Although it is strongly sympathetic to the problems of the governmental body confronted with claims predicated on nothing more than supposition, the Court finds it difficult to reconcile such judicial legislation with the mandates of Rule 8(a) and such cases as Conley. When a requirement of specific allegations is needed, the Rules know how to impose it — see Rule 9(b), requiring particularity as to circumstances constituting fraud or mistake, and Rule 9(g), requiring specific statement of items of special damages. There is a necessary negative implication from a failure to specify a comparable requirement for Section 1983 cases (42 U.S.C. § 1983) — and certainly the Rules do not so specify.
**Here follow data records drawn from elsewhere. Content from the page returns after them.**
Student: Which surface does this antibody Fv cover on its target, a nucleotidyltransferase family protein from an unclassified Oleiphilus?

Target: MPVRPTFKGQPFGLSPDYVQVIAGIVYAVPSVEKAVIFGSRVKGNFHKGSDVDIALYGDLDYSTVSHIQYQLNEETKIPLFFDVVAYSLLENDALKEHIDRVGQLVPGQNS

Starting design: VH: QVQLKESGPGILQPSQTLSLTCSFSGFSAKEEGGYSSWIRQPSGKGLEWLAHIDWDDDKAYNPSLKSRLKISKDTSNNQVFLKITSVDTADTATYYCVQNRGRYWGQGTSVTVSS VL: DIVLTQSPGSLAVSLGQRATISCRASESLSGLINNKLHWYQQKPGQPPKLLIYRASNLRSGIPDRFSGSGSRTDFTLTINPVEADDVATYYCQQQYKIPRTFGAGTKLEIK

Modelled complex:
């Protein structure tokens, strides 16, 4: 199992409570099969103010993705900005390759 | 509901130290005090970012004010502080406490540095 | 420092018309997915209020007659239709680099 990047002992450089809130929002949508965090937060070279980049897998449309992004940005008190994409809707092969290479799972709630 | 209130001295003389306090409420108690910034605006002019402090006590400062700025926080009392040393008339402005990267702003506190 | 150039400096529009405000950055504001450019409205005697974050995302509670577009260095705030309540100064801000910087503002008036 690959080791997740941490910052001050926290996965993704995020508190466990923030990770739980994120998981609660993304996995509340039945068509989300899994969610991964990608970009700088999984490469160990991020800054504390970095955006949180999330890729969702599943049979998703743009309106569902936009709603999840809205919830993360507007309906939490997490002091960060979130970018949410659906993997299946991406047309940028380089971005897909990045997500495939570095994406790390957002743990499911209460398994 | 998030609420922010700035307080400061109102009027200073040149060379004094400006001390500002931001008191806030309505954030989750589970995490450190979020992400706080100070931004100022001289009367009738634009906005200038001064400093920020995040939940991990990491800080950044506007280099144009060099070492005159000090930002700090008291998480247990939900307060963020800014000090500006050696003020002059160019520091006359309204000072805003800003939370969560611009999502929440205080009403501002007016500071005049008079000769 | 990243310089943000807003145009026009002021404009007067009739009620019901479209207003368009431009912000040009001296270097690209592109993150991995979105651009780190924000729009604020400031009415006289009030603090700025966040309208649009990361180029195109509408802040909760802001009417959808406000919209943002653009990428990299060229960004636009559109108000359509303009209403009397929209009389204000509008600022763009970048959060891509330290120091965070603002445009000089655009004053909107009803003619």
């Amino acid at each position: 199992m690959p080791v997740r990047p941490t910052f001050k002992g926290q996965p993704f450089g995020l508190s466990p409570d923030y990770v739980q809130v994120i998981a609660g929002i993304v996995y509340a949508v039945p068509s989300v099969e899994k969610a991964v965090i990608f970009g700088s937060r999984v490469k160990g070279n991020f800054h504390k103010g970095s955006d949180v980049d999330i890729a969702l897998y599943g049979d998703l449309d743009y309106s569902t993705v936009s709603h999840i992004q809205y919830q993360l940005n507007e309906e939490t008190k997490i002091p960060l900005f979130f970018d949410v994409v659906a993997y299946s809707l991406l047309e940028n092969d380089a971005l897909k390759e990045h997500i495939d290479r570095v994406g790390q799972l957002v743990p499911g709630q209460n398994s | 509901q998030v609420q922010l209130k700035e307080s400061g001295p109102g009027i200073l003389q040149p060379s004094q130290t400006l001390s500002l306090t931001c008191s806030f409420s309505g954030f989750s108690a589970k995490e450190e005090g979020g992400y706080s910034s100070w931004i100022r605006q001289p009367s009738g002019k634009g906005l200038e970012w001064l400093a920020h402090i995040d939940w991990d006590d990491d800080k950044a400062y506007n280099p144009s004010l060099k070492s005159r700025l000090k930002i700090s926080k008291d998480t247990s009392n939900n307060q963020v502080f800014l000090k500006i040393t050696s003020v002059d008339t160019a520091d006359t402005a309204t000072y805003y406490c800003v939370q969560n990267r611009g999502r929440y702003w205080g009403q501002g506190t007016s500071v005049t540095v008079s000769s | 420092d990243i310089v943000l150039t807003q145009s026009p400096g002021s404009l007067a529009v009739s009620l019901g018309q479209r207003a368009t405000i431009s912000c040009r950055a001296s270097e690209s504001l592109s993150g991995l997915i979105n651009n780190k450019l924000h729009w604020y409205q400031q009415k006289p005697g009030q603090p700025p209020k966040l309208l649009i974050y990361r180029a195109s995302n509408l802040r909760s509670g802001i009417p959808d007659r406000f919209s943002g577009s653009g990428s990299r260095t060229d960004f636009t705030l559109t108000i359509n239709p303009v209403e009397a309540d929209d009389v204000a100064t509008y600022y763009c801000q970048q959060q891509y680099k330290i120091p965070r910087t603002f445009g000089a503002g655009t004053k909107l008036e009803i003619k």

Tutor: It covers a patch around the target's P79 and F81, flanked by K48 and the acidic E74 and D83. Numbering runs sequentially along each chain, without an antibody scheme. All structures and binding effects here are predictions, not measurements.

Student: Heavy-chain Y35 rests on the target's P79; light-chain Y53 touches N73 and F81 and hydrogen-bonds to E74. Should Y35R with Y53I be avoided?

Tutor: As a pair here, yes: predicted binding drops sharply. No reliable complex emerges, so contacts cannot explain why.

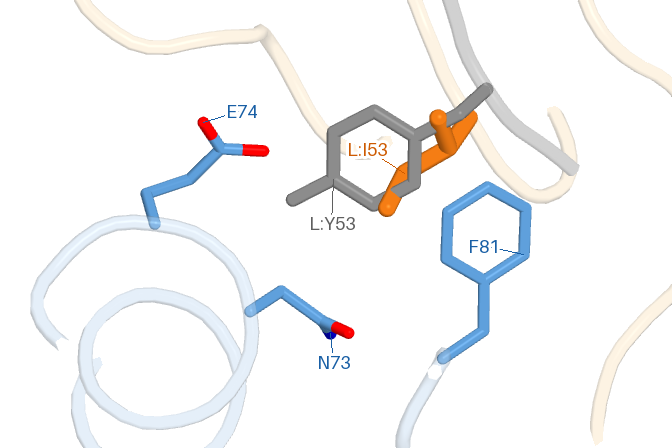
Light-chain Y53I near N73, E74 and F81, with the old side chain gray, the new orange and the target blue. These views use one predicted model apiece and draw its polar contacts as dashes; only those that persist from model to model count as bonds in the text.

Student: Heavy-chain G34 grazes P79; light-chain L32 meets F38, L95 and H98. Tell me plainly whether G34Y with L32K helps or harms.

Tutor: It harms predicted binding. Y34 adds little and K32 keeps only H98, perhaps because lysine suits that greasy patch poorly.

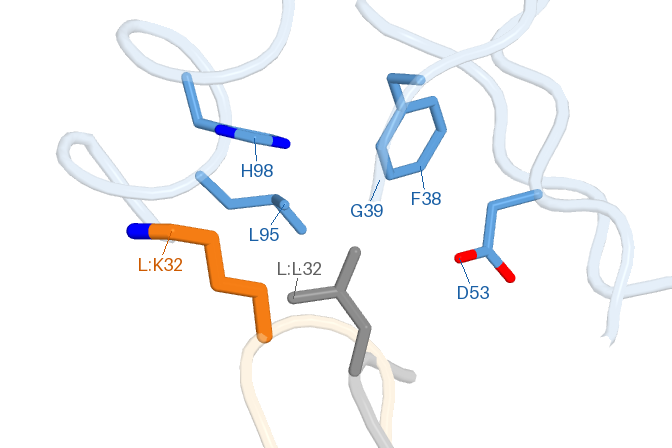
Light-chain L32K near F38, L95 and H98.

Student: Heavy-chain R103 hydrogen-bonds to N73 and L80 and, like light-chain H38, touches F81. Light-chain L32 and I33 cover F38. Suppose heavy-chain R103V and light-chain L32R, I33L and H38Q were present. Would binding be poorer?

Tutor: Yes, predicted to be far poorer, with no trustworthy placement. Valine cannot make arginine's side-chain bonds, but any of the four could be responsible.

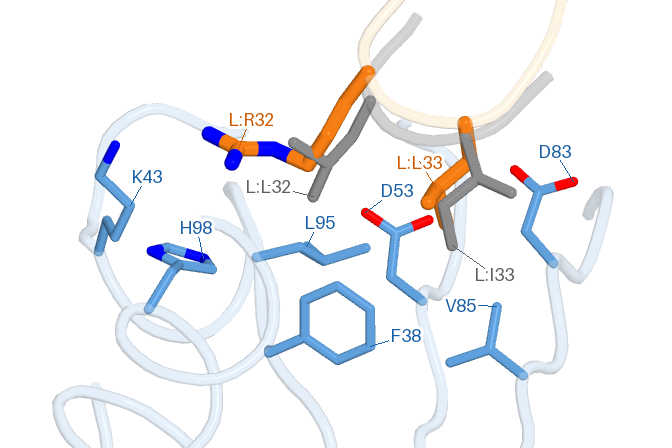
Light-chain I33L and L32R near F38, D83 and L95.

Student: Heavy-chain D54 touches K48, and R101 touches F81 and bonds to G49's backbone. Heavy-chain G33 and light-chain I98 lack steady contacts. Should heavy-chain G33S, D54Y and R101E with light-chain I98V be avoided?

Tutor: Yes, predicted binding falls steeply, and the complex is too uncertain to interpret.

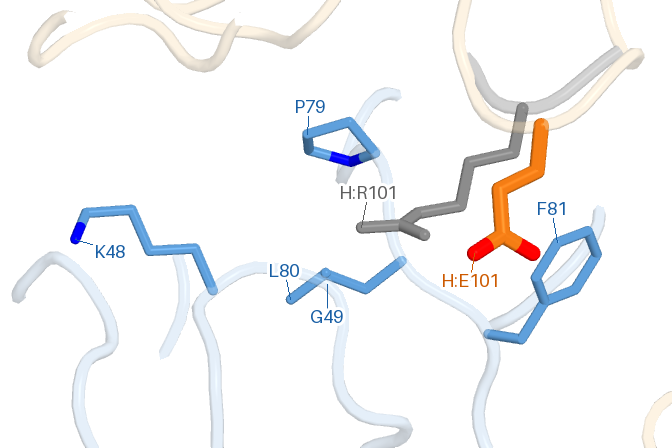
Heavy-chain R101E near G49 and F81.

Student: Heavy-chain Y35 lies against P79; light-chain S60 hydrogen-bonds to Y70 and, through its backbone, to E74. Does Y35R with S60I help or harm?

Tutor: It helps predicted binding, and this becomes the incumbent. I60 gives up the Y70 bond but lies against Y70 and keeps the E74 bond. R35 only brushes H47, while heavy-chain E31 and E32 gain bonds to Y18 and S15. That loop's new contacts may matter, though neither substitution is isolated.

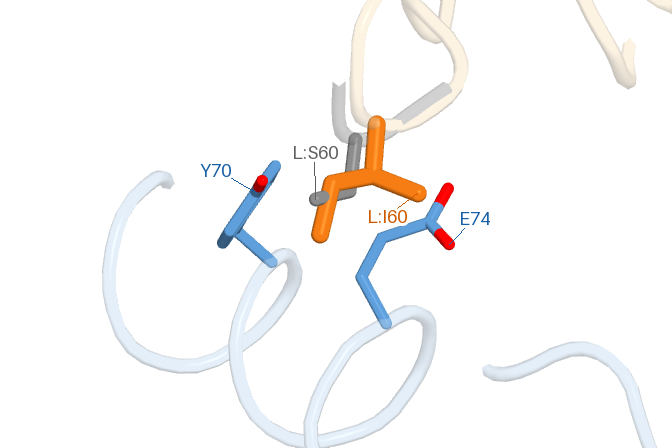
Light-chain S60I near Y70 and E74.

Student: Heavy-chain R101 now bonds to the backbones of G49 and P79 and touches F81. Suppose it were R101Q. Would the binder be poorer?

This Court has itself responded to the problem by requiring a somewhat elevated level of pleading in Magayanes v. City of Chicago, 496 F. Supp. 812, 813-14 (N.D.Ill. 1980). But the Court finds that standard satisfied by the allegations of Paragraph 5 of the First Amended Complaint here:

  The Village of Evergreen Park, an Illinois municipal
  corporation, in its capacity as a governing, and
  rule-making body, implemented the policy of routine
  strip searches through the adoption of a formal policy
  or pursuant to governmental custom, which policy or
  custom was acted upon, executed and enforced by its
  various agencies and agents.

Defendants confronted with groundless suits by plaintiffs whose counsel simply read and parrot Monell are not without remedy. In appropriate cases 42 U.S.C. § 1988 provides for attorney's fees for prevailing defendants (though the test is a stringent one, Christiansburg Garment Co. v. EEOC, 434 U.S. 412, 422, 98 S.Ct. 694, 700, 54 L.Ed.2d 648 (1978)), and the Court also has the inherent power under Roadway Express, Inc. v. Piper, ___ U.S. ___, 100 S.Ct. 2455, 2463-64, 65 L.Ed.2d 488 (1980), and the cases it cites to deal with abuses if truly frivolous claims are presented.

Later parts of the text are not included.